A subarray is a contiguous sequence of elements within an array. The goal is to find the maximum possible length of such a subarray where the number of unique elements does not exceed 2.
📘 Examples
Example 1
Input: arr[] = [2,1,2]Output: 3Explanation: The entire array [2,1,2] contains at most two distinct integers (2and1).Hence, the length of the longest subarray is 3.
Example 2
Input: arr[] = [3,1,2,2,2,2]Output: 5Explanation: The longest subarray containing at most two distinct integers is [1,2,2,2,2],which has a length of 5.
Example 3
Input: arr[] = [1, 1, 1, 1]
Output: 4
Explanation: The entire array contains only one distinct integer (1), which satisfies
the condition of at most two distinct integers.
🔒 Constraints
$1 \le \text{arr.size()} \le 10^5$
$1 \le \text{arr}[i] \le 10^5$
✅ My Approach
The optimal approach uses the Sliding Window technique with a Hash Map to efficiently track distinct elements and their frequencies:
Sliding Window + Hash Map
Initialize Variables:
Use two pointers: left (start of window) and right (end of window).

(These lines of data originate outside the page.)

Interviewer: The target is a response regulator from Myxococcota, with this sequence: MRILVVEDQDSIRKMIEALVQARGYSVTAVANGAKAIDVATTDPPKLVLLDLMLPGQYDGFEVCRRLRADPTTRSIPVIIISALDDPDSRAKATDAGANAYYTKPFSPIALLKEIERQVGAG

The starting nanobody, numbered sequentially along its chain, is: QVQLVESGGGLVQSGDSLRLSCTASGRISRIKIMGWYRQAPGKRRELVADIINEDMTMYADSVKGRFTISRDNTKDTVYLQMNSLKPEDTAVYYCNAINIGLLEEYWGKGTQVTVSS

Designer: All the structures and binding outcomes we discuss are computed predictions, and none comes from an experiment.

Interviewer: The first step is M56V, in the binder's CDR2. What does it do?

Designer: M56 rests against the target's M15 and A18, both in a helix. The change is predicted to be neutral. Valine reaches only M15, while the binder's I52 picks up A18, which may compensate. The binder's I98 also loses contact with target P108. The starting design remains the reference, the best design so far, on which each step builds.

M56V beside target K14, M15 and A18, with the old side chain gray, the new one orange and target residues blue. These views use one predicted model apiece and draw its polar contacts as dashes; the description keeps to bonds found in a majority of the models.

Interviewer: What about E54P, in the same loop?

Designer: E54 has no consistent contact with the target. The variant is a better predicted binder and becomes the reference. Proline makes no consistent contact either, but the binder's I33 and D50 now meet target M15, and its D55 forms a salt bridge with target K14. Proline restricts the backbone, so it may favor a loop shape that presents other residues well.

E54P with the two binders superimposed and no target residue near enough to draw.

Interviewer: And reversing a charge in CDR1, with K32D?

Maintain a hash map to store frequency of elements in current window.
Track maxLength to store the result.
Expand Window:
Move right pointer and add arr[right] to the hash map.
Increment its frequency.
Contract Window:
If hash map size exceeds 2 (more than 2 distinct elements), shrink window from left.

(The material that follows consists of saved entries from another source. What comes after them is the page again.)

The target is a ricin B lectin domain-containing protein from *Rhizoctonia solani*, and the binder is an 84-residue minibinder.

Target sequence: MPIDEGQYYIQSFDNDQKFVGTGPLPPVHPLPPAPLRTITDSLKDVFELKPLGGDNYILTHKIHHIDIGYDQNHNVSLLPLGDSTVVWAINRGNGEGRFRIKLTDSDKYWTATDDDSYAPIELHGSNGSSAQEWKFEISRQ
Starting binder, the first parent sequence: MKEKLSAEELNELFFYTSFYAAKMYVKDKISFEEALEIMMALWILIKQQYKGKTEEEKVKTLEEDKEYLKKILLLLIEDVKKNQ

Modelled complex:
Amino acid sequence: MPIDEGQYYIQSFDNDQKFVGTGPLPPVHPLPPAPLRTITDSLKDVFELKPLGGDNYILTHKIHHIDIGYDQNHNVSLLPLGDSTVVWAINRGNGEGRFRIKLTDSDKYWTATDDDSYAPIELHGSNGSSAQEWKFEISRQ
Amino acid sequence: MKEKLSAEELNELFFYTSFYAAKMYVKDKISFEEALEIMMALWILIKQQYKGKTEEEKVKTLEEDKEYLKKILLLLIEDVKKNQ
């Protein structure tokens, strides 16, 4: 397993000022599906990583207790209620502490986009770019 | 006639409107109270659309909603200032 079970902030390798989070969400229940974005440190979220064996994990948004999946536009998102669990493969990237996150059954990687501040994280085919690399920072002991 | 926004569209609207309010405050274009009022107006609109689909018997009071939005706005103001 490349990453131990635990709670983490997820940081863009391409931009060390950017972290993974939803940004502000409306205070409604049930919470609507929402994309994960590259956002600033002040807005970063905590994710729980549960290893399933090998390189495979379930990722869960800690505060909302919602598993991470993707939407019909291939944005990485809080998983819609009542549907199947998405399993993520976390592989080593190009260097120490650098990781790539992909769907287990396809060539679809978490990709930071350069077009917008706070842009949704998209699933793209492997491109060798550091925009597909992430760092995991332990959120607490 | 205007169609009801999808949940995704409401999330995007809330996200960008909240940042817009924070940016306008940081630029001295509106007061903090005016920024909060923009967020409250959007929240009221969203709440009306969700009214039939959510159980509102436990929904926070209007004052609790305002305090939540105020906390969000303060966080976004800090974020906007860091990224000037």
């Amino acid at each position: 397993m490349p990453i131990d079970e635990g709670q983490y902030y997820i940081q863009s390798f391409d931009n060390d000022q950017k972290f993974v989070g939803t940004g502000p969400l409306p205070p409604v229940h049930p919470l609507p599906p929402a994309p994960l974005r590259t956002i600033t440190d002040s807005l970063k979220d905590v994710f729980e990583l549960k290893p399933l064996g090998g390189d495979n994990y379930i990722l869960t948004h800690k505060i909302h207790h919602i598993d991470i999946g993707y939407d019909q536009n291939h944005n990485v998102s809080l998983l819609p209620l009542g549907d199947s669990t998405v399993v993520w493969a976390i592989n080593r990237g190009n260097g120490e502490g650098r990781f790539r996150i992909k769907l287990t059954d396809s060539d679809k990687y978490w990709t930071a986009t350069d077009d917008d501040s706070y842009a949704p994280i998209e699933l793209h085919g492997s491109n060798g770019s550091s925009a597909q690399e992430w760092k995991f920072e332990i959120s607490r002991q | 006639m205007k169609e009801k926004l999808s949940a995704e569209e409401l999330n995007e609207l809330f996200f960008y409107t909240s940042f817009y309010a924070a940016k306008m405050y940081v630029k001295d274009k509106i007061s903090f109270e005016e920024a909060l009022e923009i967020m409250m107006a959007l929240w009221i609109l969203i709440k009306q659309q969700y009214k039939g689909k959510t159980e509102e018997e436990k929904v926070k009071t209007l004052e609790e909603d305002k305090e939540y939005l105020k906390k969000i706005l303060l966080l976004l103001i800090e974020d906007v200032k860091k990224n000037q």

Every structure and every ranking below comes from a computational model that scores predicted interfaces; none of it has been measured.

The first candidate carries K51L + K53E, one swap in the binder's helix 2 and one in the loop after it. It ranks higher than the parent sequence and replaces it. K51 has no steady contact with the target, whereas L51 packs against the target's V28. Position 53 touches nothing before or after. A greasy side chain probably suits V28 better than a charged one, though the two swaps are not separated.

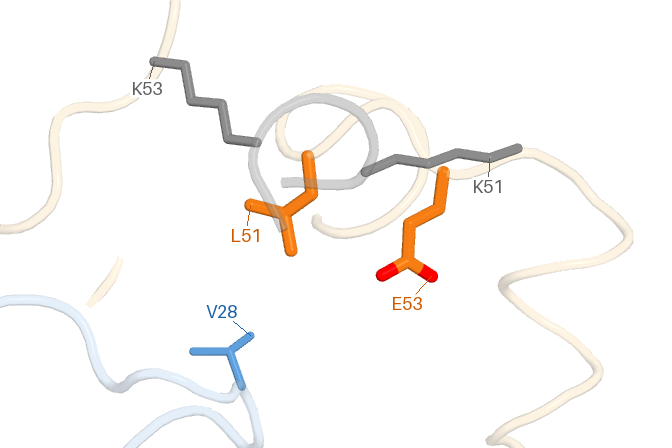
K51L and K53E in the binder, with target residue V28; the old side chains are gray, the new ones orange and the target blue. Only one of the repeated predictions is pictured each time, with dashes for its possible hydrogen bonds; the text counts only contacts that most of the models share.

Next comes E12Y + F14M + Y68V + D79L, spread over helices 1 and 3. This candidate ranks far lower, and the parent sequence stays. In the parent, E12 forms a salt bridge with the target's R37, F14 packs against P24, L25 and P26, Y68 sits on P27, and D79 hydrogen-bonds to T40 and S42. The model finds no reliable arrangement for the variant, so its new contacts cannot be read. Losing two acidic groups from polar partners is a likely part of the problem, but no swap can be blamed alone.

Decrement frequency of arr[left] and remove it if frequency becomes 0.
Move left pointer forward.
Update Result:
After each valid window, update maxLength with current window size.
Continue Until End:
Repeat until right pointer reaches the end of array.

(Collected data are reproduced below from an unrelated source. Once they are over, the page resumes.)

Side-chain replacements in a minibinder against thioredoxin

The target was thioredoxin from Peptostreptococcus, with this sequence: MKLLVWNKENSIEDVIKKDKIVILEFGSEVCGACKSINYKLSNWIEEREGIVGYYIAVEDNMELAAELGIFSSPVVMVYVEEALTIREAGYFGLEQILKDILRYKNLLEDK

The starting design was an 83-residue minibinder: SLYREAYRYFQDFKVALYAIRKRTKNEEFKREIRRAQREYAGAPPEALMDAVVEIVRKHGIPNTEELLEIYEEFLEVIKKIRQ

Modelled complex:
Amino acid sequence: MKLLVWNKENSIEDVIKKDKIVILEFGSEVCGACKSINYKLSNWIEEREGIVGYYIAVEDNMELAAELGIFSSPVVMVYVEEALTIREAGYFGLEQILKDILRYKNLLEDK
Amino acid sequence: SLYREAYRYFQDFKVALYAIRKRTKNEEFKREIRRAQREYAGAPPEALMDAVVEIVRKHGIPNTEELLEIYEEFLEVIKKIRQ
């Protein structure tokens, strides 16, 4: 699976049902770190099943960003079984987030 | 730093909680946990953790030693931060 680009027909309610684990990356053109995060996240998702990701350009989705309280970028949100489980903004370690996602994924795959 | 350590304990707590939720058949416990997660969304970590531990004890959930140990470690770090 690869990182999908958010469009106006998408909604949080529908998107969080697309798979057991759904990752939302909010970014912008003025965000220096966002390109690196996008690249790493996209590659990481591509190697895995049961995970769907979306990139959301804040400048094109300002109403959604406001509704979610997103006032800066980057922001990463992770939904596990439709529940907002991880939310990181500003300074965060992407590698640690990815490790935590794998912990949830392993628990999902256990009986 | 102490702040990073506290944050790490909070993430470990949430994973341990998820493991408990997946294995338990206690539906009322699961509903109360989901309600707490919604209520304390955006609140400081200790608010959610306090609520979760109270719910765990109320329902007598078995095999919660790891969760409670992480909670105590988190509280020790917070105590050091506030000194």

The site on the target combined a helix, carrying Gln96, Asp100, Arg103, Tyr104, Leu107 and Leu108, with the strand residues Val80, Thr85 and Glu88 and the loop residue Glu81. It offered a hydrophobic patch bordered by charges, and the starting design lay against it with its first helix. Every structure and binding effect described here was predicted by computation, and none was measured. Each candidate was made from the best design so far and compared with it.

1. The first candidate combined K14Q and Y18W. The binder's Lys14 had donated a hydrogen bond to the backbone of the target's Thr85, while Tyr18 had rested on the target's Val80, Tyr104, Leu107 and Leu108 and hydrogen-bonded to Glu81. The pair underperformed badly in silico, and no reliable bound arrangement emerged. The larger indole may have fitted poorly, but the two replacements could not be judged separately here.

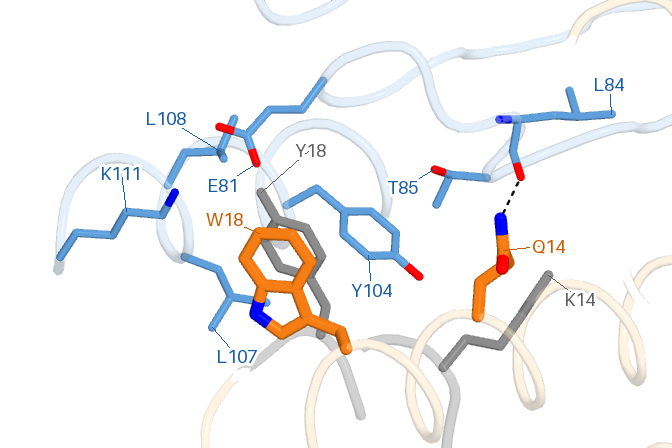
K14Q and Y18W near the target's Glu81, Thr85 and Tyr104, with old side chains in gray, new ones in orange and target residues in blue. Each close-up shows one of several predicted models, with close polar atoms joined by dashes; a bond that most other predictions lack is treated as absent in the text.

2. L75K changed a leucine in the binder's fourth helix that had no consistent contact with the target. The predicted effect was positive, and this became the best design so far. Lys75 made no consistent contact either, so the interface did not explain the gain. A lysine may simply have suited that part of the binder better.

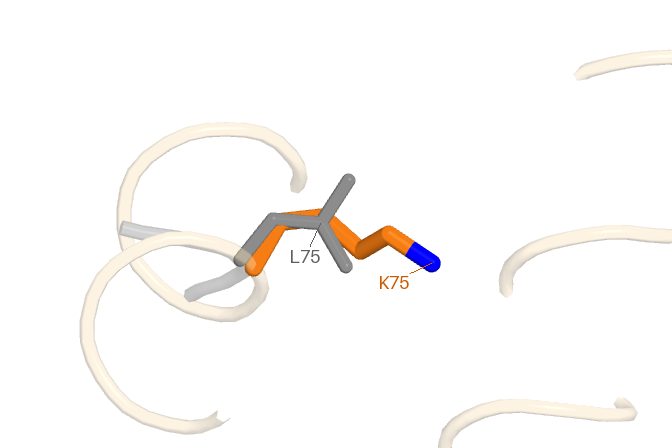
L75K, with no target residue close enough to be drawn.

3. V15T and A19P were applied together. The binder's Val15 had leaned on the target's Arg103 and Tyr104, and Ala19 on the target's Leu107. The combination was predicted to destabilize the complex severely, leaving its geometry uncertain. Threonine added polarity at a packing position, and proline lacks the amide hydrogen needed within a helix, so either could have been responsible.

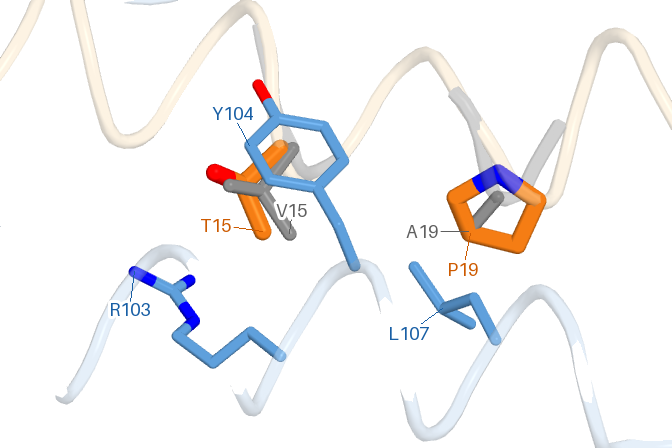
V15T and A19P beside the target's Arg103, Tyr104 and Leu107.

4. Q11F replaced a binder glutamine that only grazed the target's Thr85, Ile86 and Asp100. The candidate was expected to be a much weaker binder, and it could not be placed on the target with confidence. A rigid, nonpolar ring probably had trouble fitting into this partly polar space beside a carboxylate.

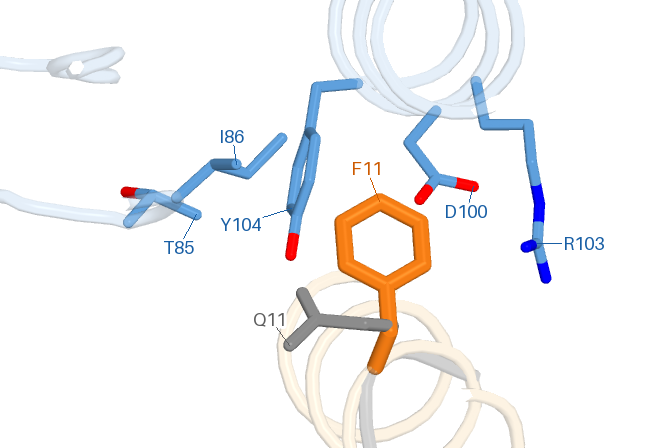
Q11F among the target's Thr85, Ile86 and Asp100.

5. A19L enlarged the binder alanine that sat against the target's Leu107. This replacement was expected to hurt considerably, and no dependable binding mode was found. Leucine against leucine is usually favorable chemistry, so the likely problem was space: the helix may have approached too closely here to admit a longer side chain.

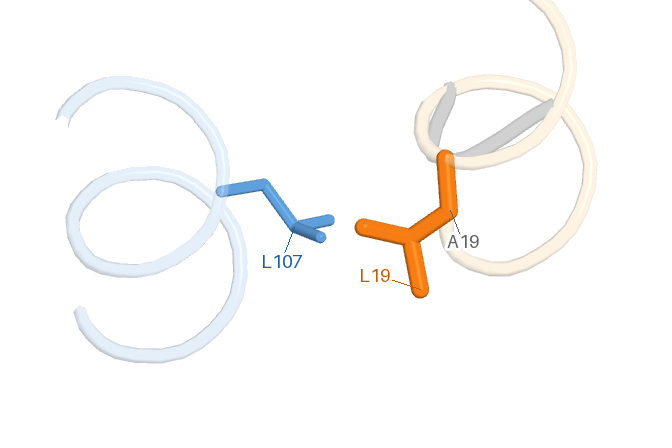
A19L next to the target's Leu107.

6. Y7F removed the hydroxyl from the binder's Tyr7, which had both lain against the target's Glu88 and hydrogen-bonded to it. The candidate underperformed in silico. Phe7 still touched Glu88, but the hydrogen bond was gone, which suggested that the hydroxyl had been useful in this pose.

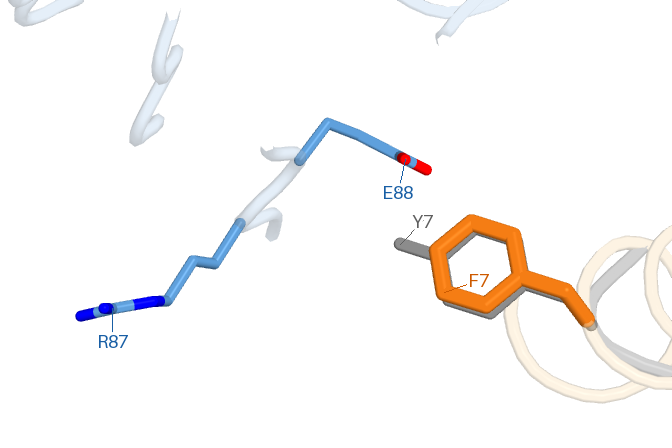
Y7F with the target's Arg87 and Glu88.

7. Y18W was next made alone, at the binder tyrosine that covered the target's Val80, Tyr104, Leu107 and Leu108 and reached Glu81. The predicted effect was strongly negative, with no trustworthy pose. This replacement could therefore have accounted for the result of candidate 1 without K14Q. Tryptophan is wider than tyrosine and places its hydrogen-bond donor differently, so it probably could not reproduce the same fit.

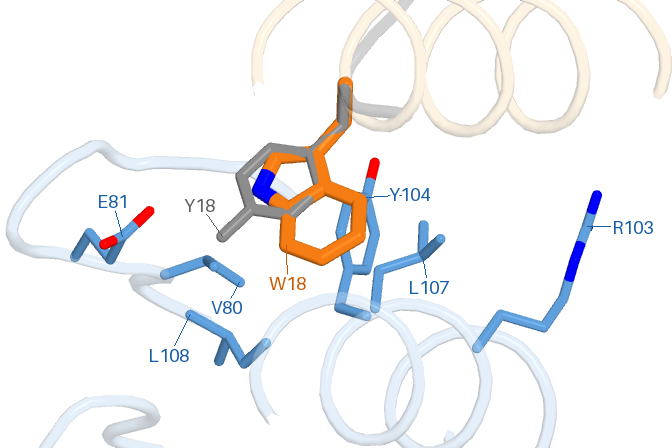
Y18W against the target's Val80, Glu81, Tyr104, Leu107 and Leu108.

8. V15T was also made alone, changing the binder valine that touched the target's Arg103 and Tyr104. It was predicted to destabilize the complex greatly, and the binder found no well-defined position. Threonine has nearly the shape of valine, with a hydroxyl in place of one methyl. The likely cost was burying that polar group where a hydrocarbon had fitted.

📝 Time and Auxiliary Space Complexity
Expected Time Complexity: O(n), where n is the size of the array. Each element is visited at most twice (once by right pointer and once by left pointer).
Expected Auxiliary Space Complexity: O(k), where k is the number of distinct elements in the current window. In the worst case, k ≤ 2, so effectively O(1) additional space.
🧑💻 Code (C++)
class Solution {
public:
int totalElements(vector<int> &arr) {
unordered_map<int, int> mp;
int i = 0, maxLen = 0;
for (int j = 0; j < arr.size(); j++) {
mp[arr[j]]++;
while (mp.size() > 2) {
if (--mp[arr[i]] == 0) mp.erase(arr[i]);
i++;
}
maxLen = max(maxLen, j - i + 1);
}
return maxLen;
}
};
⚡ View Alternative Approaches with Code and Analysis
📊 2️⃣ Two Variable Tracking Approach
💡 Algorithm Steps:
Initialize two variables first and second to represent the two distinct numbers allowed in the window, and firstIdx, secondIdx to store their most recent positions.
Traverse the array with a right pointer:
If the current element equals first or second, update the corresponding index.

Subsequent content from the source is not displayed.